Dharamshala: The US ambassador to China urged Beijing to engage in substantive dialogue with His Holiness the Dalai Lama or his representatives without preconditions to seek a settlement that resolves differences, the US embassy reportedly said last weekend.
US Ambassador to China Terry Branstad was hosted by Beijing for a rare weeklong visit to the Tibet Autonomous Region (TAR) and the Qinghai province, originally the Tibetan province of Amdo last week, from 19 to 25 May.
What was a desperate attempt by China to project a favourable image of its six decades of draconian rule over Tibet, and to showcase “earth-shaking changes in the people’s production and life since Tibet’s peaceful liberation more than 60 years ago” which the Chinese foreign ministry hoped Amb. Branstad to witness, the visit shed a more urgent light on China’s constant assault on Tibetan Buddhist civilisation and restricted access to Tibet.
Post the visit to TAR and Amdo, Ambassador Branstad not only urged China to engage in dialogue with His Holiness the Dalai Lama, but he also criticised the Chinese government’s interference in Tibetan Buddhists’ freedom to practice their religion and raised “long-standing concerns about the lack of consistent access to the Tibetan Autonomous Region.”

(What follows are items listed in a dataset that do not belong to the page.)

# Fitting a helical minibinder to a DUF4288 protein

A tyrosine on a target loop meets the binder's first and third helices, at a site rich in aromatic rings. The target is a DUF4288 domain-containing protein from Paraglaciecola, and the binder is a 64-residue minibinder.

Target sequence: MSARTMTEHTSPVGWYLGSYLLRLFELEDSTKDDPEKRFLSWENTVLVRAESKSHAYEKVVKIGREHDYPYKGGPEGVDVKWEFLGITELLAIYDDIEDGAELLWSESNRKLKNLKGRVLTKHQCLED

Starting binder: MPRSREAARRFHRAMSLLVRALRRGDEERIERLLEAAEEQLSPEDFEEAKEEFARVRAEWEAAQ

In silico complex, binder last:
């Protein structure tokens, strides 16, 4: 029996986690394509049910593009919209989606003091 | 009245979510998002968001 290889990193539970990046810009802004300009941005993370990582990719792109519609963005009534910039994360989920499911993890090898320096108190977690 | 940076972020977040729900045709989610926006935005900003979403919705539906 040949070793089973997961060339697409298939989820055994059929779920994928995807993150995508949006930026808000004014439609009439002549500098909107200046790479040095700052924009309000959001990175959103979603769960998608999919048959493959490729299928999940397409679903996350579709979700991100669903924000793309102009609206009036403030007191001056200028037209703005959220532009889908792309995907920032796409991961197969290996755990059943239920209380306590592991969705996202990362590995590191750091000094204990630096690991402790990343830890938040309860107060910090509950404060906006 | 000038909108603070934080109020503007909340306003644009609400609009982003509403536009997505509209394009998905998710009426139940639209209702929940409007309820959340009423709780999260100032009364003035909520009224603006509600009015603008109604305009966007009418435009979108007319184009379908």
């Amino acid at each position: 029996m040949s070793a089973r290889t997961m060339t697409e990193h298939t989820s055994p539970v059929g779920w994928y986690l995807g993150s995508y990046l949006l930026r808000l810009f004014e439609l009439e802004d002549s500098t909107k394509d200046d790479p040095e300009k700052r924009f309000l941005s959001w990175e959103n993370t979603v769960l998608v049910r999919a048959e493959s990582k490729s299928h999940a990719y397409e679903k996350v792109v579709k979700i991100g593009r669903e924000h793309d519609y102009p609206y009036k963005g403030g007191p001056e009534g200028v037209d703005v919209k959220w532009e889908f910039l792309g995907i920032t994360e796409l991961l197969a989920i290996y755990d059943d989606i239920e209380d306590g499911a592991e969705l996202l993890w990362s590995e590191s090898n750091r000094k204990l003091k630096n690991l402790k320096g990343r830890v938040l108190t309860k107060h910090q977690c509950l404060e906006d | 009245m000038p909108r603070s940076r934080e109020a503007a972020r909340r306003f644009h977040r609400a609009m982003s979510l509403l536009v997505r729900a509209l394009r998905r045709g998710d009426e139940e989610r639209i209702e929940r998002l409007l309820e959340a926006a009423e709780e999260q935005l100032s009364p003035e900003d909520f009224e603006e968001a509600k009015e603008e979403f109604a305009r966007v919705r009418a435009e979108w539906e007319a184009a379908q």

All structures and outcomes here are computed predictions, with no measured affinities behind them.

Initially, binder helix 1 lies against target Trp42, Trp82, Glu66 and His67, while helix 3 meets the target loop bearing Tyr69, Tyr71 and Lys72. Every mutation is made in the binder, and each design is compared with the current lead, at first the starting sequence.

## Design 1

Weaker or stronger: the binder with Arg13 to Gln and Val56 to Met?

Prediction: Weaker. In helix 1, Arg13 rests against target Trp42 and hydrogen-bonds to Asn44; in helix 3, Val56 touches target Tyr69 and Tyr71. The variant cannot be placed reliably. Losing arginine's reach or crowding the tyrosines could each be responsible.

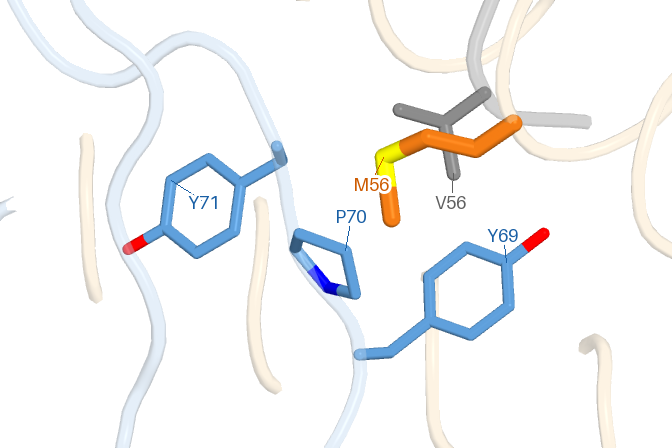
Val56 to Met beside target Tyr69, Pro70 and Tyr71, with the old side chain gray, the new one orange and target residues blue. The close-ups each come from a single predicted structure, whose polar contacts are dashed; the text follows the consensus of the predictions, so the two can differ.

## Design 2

Ambassador Terry Branstad expressed concerns regarding the Chinese government’s interference in Tibetan Buddhists’ freedom to organise and practise their religion” and “also raised long-standing concerns about the lack of consistent access to the Tibetan Autonomous Region, said the official statement issued by the US embassy.

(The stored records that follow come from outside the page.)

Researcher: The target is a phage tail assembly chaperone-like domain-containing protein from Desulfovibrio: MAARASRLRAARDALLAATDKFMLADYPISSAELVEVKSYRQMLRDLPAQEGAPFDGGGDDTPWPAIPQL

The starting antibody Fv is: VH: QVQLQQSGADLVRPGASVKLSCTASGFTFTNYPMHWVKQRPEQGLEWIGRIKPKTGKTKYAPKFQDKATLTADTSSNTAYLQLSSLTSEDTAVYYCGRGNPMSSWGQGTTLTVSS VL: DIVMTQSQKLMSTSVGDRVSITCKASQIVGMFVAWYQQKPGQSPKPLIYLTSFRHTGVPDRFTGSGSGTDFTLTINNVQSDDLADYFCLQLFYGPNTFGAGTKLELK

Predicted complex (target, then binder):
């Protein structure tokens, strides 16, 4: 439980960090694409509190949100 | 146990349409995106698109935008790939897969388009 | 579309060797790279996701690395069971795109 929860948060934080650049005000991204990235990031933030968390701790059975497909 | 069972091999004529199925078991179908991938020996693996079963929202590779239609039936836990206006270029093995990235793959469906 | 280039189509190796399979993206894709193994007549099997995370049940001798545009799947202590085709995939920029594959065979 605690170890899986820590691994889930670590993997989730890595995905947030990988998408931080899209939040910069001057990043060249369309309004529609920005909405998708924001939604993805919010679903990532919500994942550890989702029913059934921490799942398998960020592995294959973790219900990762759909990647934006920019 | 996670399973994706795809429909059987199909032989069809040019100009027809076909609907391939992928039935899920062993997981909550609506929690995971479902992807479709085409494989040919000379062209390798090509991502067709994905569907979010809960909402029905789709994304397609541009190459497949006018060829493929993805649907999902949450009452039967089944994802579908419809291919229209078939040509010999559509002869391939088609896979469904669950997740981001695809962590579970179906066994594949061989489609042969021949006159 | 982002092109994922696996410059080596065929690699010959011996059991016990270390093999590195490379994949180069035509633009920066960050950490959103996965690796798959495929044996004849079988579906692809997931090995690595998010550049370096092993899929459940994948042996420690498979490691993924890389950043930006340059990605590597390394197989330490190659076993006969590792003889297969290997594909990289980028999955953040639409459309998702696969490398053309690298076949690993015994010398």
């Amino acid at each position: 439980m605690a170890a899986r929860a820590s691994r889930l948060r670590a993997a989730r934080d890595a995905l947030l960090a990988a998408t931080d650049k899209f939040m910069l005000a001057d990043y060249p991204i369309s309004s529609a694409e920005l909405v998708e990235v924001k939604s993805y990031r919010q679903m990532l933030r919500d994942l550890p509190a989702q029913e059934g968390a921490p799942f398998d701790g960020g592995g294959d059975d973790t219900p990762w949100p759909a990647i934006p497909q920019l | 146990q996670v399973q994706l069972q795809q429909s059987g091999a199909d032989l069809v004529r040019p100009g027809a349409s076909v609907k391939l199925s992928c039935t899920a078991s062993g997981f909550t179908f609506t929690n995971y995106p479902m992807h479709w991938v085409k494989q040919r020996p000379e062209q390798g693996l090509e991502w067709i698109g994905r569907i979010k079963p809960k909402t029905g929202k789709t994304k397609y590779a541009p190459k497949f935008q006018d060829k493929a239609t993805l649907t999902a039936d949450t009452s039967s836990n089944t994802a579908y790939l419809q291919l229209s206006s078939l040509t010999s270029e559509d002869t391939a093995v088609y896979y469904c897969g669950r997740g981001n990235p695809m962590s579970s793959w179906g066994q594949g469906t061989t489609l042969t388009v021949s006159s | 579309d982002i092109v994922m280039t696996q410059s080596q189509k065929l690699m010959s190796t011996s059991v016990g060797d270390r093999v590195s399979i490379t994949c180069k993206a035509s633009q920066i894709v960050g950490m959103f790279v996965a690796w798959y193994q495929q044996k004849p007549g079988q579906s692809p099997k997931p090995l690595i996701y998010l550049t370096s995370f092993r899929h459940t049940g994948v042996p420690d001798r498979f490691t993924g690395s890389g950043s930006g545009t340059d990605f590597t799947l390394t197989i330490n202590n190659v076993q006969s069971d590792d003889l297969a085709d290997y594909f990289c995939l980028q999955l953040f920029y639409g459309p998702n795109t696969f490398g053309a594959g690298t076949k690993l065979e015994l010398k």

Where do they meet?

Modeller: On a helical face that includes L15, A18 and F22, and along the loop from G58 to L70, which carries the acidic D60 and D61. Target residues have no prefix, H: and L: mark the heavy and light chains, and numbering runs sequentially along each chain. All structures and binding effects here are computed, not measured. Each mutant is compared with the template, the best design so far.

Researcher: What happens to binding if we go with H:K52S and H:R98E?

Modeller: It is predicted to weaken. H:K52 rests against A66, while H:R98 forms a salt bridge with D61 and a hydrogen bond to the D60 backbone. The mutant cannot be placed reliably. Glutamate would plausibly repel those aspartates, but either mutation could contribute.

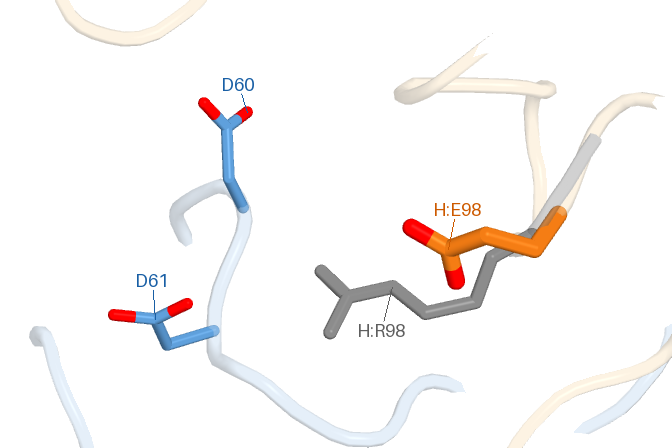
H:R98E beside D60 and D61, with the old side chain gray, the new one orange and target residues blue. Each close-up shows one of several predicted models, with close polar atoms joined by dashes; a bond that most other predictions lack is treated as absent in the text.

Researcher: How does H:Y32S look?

“The three concerns raised by Ambassador Branstad from his recent visit to Tibet are reasonable and valid concerns that reflect the truth of the situation inside Tibet. Instead of dismissing these grave concerns as “foreign interference”, China should show responsibility and address the violations of human rights, religious freedom and lack of access to Tibet,” Secretary Tsewang Gyalpo Arya, Department of Information said, in his comments to Tibet.net.
“Until the grave human rights abuses in Tibet are addressed, the Chinese government’s claim to be the rightful ruling government of Tibet remains illegitimate. I urge the Chinese leadership to engage in the dialogue with His Holiness the Dalai Lama and his envoys at the soonest and find a lasting solution to the Tibet issue.”
Amb. Branstad’s trip to Tibet is the first to the region by an American envoy in four years.
The visit comes on heels of 32 US members of Congress urging President Trump to implement key legislation including the 2018 Reciprocal Access to Tibet Act, that calls for ban on access for Chinese government officials responsible for restricting access for US journalists, diplomats, tourists, and citizens, including Tibetan Americans to Tibet; and the Tibet Policy Act of 2002 that urges the president of the United States to encourage dialogue between Beijing and representatives of His Holiness the Dalai Lama to resolve the Tibetan issue.
China’s six-decade rule in Tibet has been defined by systematic annihilation of the cultural heritage of Tibet with the destruction of Tibetan Buddhism and religious traditions, language, cultural practices and traditional way of life, social marginalization, second-class citizenship in their own land, exploitation of the poor and of the environment and discriminatory policies undermining the Tibetan language. 153 Tibetans have resorted to self-immolation in a desperate call for human rights and political reform in Tibet and the return of His Holiness the Dalai Lama to Tibet.